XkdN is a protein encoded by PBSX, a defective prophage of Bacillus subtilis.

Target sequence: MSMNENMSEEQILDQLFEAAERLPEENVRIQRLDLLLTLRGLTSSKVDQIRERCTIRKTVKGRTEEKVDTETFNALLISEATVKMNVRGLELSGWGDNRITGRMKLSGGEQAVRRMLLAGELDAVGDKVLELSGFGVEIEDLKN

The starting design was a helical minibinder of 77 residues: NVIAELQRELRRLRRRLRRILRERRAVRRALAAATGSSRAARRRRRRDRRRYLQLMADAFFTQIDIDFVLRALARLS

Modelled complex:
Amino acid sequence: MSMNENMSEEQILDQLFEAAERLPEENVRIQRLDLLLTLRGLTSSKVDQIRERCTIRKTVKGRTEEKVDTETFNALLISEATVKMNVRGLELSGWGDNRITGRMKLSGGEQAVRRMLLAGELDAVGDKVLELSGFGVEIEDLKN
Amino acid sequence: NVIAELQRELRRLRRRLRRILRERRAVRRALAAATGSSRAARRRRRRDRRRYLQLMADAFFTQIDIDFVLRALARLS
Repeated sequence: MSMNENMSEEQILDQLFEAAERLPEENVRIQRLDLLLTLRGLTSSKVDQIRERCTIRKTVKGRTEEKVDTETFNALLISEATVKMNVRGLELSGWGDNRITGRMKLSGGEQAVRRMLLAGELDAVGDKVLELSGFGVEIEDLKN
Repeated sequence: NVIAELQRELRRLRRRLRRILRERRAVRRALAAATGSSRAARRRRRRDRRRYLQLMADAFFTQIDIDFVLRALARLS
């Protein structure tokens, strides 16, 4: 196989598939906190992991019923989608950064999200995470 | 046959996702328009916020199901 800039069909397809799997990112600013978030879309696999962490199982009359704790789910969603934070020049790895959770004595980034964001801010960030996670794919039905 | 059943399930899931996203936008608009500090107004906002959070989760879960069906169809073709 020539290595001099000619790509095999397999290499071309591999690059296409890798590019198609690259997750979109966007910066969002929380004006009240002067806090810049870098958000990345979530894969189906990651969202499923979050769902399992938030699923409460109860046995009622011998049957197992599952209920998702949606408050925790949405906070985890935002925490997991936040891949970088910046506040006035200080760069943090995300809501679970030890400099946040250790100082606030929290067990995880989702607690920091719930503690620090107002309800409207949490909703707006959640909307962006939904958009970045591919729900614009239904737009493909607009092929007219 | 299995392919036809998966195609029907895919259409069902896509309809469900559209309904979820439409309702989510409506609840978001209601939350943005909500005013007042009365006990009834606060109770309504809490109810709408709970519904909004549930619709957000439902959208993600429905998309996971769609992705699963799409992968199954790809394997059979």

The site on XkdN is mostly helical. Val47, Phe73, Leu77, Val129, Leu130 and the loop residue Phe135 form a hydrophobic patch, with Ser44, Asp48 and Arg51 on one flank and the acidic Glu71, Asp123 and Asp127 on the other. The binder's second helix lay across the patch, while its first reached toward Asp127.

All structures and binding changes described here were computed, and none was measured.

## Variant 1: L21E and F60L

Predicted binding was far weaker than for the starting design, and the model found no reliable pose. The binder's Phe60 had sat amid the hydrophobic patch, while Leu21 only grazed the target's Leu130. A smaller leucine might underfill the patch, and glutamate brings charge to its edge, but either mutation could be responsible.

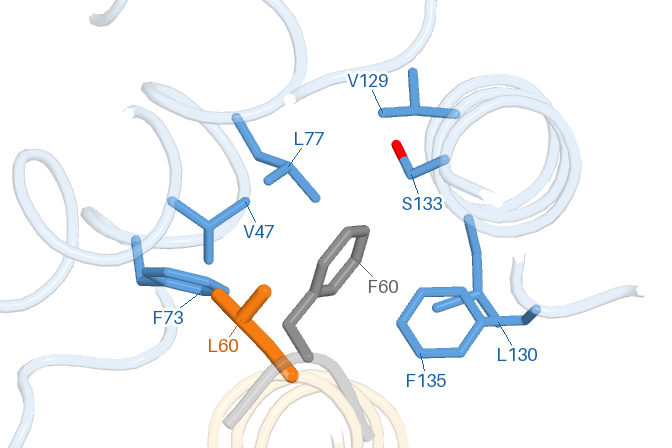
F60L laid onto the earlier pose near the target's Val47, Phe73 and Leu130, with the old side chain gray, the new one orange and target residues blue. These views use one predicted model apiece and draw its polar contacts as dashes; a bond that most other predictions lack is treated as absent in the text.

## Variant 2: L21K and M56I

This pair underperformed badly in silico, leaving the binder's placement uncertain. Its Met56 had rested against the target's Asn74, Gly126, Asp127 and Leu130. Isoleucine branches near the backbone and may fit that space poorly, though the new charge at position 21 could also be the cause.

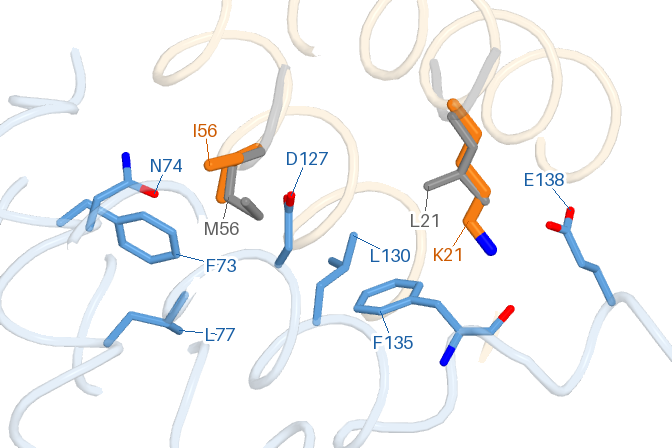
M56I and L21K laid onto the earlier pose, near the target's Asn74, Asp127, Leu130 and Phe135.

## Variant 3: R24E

-----

WHAT TO WORK ON: Report every line from the material above that mentions the word "earlier".

RESULT OF THE TASK:
F60L laid onto the earlier pose near the target's Val47, Phe73 and Leu130, with the old side chain gray, the new one orange and target residues blue. These views use one predicted model apiece and draw its polar contacts as dashes; a bond that most other predictions lack is treated as absent in the text.
M56I and L21K laid onto the earlier pose, near the target's Asn74, Asp127, Leu130 and Phe135.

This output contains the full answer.